Nel nostro tempo, la maggior parte di noi ha perso il contatto con i cicli delle stagioni e le feste occidentali che celebriamo sono sempre più un periodo ed un motivo per dedicarci allo shopping ed ai consumi, piuttosto che per riflettere sul trascorrere del tempo, sui cambiamenti, sulle trasformazioni.

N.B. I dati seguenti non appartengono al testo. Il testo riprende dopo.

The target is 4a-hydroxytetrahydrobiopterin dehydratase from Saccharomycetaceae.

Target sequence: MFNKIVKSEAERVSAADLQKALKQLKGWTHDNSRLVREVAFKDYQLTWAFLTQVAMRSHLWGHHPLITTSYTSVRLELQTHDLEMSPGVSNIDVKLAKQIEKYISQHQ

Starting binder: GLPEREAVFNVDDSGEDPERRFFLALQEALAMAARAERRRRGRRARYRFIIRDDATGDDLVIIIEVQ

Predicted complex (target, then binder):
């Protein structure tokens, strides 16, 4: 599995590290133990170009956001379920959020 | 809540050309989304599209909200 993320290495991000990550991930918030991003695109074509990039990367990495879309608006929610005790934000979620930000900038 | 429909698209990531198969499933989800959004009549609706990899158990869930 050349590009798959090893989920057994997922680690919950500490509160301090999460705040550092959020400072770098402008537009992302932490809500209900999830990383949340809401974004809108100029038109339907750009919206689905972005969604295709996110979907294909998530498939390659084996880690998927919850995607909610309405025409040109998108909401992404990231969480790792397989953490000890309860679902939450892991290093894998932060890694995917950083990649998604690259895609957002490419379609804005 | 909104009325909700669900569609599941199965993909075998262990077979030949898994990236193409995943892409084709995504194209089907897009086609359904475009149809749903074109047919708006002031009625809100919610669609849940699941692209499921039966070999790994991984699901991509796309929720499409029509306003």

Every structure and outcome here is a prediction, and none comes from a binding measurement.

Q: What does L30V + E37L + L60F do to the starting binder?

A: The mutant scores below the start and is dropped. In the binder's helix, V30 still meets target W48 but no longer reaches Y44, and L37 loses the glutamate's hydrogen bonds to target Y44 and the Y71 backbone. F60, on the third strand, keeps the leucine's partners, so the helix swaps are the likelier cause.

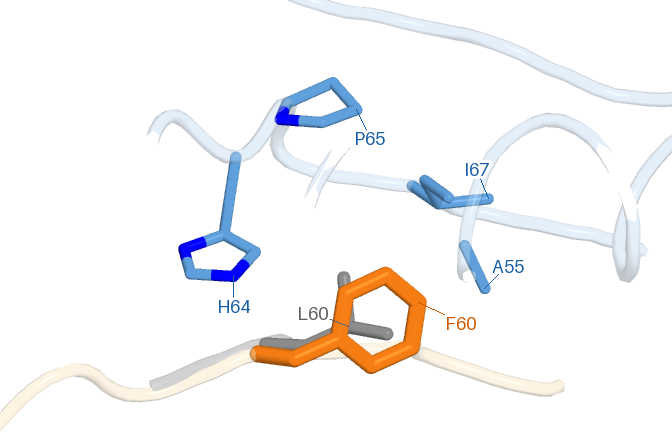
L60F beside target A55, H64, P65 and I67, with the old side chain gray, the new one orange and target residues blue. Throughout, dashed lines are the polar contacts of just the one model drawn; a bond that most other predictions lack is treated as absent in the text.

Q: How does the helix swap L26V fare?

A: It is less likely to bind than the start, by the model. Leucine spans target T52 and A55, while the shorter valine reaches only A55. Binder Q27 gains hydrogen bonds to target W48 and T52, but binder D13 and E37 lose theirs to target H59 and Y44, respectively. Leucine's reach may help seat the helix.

Così, osservando e partecipando alle feste celtiche (ma non solo, in generale, tutte le ricorrenze tradizionali che abbiamo ereditato dall’antichità) siamo in grado di riscoprire e riappropriarci di un senso del ritmo e della continuità alla nostra vita e del fluire del mondo.

Rievocare le nostre origini, ricercare le nostre radici, riscoprire il piacere e la positività di riarmonizzarci con la natura, con il mondo che ci circonda sono un modo per non lasciarci travolgere dalla frenesia, dall’ansia, dalla sindrome del coniglio bianco che ci hanno imposto l’epoca Moderna e Postmoderna.

Il capodanno celtico, come la festa di Halloween, o la cristiana commemorazione dei morti e dei santi, possono essere un’occasione per tutti noi, per recuperare una dimensione più umana del nostro tempo, per tornare a gustare il piacere della lentezza (slow living), del tempo delle emozioni, della mente, dello spirito, della natura e non quello incalzante e stressante scandito dagli orologi.

L’augurio, dunque, per questo inizio delle ricorrenze che andremo a celebrare  nei prossimi giorni è proprio che ciascuno di noi riesca a ritagliarsi un po’ di tempo da dedicare a se stesso, a guardarsi dentro, almeno per una volta, a “vivere” e non lasciarsi viviere.